Batching and Retries
Batching
When configuring a consumer Worker for a queue, you can also define how messages are batched as they are delivered.
Batching can:
- Reduce the total number of times your consumer Worker needs to be invoked (which can reduce costs).
- Allow you to batch messages when writing to an external API or service (reducing writes).
- Disperse load over time, especially if your producer Workers are associated with user-facing activity.
There are two ways to configure how messages are batched. You configure batching when connecting your consumer Worker to a queue.
max_batch_size
- The maximum size of a batch delivered to a consumer (defaults to 10 messages).max_batch_timeout
- the maximum amount of time the queue will wait before delivering a batch to a consumer (defaults to 5 seconds)
Both max_batch_size
and max_batch_timeout
work together. Whichever limit is reached first will trigger the delivery of a batch.
For example, a max_batch_size = 30
and a max_batch_timeout = 10
means that if 30 messages are written to the queue, the consumer will deliver a batch of 30 messages. However, if it takes longer than 10 seconds for those 30 messages to be written to the queue, then the consumer will get a batch of messages that contains however many messages were on the queue at the time (somewhere between 1 and 29, in this case).
When determining what size and timeout settings to configure, you will want to take into account latency (how long can you wait to receive messages?), overall batch size (when writing to external systems), and cost (fewer-but-larger batches).
Retries
When a message is failed to be delivered, the default behaviour is to retry delivery three times before marking the delivery as failed (refer to Dead Letter Queues). You can set max_retries
(defaults to 3) when configuring your consumer, but in most cases we recommend leaving this as the default.

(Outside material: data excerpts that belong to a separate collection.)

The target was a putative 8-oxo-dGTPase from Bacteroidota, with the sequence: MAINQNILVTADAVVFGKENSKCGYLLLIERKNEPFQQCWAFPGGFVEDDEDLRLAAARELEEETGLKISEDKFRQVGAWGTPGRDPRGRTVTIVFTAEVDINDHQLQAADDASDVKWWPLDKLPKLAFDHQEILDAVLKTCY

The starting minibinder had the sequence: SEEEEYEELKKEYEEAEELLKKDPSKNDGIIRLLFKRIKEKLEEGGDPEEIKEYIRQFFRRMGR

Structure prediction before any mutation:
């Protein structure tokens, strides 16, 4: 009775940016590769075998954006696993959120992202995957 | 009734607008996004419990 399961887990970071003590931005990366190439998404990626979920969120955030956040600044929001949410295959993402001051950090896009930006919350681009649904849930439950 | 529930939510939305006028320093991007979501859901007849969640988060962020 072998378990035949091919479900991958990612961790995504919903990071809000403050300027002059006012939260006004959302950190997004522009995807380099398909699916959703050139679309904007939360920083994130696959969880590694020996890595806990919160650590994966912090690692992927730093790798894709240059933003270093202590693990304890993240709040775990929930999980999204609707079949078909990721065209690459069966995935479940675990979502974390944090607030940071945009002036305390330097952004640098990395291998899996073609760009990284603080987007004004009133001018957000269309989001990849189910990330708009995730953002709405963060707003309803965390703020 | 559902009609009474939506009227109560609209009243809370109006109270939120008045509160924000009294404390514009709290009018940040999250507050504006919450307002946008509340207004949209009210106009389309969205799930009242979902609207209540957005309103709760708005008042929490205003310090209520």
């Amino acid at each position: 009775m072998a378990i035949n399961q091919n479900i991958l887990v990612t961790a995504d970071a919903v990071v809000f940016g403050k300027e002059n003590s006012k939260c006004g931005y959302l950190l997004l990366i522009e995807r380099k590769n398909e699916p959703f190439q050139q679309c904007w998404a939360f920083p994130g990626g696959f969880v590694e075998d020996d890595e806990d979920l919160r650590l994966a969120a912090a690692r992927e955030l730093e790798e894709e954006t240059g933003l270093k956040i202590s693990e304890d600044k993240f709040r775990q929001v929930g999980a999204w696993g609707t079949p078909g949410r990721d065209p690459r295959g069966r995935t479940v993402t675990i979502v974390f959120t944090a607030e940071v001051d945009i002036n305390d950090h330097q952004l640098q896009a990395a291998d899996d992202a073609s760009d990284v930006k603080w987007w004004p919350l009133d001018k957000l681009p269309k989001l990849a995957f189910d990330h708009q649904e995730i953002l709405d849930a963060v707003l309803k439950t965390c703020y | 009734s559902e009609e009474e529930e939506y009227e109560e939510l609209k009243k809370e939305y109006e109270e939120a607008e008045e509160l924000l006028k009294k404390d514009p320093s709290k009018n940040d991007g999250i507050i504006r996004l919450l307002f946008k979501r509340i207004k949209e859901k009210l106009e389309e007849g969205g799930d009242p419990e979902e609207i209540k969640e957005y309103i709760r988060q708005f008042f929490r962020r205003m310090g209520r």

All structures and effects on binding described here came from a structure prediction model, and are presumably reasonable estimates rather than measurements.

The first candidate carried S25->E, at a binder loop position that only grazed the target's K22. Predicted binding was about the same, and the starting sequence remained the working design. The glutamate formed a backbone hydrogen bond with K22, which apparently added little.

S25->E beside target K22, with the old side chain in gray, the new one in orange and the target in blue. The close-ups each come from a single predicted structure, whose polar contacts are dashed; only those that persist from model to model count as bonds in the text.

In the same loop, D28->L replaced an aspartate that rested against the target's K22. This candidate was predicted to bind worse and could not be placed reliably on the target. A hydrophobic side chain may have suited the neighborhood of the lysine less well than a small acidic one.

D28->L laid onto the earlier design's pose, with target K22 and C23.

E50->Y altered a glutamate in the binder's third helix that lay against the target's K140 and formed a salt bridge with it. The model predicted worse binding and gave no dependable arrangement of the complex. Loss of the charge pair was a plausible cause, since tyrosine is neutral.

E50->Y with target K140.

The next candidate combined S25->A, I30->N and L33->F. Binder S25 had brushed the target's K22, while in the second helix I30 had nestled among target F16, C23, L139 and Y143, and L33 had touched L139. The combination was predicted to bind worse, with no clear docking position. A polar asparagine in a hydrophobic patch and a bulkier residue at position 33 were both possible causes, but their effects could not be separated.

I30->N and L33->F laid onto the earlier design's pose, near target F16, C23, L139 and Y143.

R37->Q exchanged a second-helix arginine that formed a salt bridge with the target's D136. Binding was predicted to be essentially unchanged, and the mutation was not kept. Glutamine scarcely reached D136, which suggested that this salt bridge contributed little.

When a single message within a batch fails to be delivered, the entire batch is retried. For example, if a batch of 10 messages is delivered, but the 8th message fails to be delivered, all 10 messages will be retried and thus re-delivered to your consumer in full.
Dead Letter Queues
A Dead Letter Queue (DLQ) is a common concept in a messaging system, and represents where messages are sent when a delivery failure occurs with a consumer after max_retries
is reached. A Dead Letter Queue is just like any other queue, and can be produced to and consumed from independently.

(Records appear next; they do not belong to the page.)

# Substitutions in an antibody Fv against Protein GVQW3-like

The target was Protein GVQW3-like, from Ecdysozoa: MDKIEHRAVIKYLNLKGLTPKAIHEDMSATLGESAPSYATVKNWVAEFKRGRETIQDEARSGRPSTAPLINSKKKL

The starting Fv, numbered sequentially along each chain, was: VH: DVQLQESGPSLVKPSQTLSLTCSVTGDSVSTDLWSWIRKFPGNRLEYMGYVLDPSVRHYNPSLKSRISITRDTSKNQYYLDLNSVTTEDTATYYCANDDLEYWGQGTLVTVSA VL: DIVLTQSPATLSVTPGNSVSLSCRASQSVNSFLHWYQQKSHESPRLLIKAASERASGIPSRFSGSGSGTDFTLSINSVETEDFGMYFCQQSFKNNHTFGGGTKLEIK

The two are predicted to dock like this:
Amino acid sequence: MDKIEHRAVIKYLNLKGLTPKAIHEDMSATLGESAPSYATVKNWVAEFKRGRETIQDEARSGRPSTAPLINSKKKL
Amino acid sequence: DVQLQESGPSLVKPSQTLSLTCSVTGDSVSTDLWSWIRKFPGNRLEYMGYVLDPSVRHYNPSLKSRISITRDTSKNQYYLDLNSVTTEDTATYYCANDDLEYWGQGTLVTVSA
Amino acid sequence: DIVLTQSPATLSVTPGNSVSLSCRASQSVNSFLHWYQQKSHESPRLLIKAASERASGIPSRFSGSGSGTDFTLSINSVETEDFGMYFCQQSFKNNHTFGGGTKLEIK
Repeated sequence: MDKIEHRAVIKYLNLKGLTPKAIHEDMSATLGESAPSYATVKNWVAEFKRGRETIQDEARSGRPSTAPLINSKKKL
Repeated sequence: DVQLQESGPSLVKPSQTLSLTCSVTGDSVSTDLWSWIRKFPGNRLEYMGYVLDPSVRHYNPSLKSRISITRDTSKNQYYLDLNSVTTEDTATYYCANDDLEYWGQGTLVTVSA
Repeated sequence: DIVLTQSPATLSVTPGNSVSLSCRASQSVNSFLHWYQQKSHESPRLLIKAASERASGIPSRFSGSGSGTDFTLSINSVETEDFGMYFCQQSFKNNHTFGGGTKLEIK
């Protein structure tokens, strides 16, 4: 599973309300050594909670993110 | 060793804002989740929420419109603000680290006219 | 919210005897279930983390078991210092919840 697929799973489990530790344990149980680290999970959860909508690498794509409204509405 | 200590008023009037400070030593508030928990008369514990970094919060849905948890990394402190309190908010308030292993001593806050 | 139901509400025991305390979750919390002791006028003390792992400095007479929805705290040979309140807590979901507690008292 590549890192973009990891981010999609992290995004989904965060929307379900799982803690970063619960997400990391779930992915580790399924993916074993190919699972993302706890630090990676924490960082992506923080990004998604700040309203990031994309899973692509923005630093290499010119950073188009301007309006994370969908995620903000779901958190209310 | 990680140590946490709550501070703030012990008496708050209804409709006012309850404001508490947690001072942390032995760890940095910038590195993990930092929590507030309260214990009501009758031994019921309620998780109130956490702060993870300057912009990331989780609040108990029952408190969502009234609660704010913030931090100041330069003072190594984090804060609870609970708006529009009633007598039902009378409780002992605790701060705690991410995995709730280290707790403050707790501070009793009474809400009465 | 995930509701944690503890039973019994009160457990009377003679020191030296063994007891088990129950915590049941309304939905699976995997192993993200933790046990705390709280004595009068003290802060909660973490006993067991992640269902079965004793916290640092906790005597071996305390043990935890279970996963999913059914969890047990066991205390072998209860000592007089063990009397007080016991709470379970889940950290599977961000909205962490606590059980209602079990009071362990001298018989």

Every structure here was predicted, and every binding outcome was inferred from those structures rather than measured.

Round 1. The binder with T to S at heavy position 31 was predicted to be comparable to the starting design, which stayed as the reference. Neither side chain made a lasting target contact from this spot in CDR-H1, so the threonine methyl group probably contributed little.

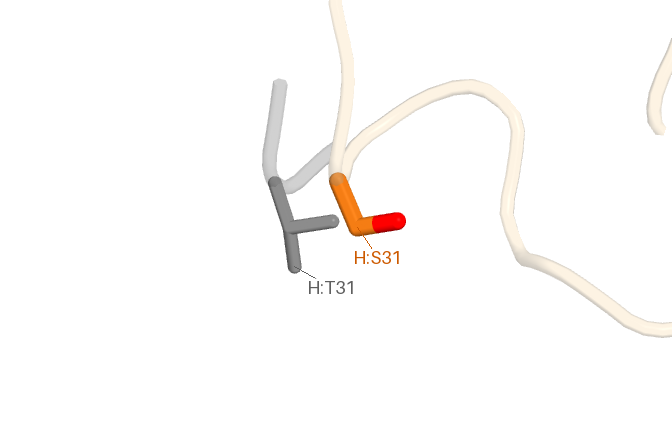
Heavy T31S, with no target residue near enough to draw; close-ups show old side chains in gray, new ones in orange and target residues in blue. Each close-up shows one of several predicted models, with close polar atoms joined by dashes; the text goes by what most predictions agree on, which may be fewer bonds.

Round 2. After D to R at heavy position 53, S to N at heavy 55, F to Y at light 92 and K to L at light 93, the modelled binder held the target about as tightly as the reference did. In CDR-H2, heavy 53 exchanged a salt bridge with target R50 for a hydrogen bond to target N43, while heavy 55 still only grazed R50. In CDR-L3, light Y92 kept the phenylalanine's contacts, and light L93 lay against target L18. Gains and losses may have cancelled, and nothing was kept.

With Cloudflare Queues, a Dead Letter Queue is configured as part of your consumer. For example, the following consumer configuration would send messages to our DLQ named "my-other-queue"
after retrying delivery (by default, 3 times):
wrangler.toml[[queues.consumers]] queue = "my-queue" dead_letter_queue = "my-other-queue"
To process messages placed on your DLQ, you need to set up a consumer associated with that queue. Messages delivered to a DLQ without an active consumer will persist for four (4) days before being deleted from the queue.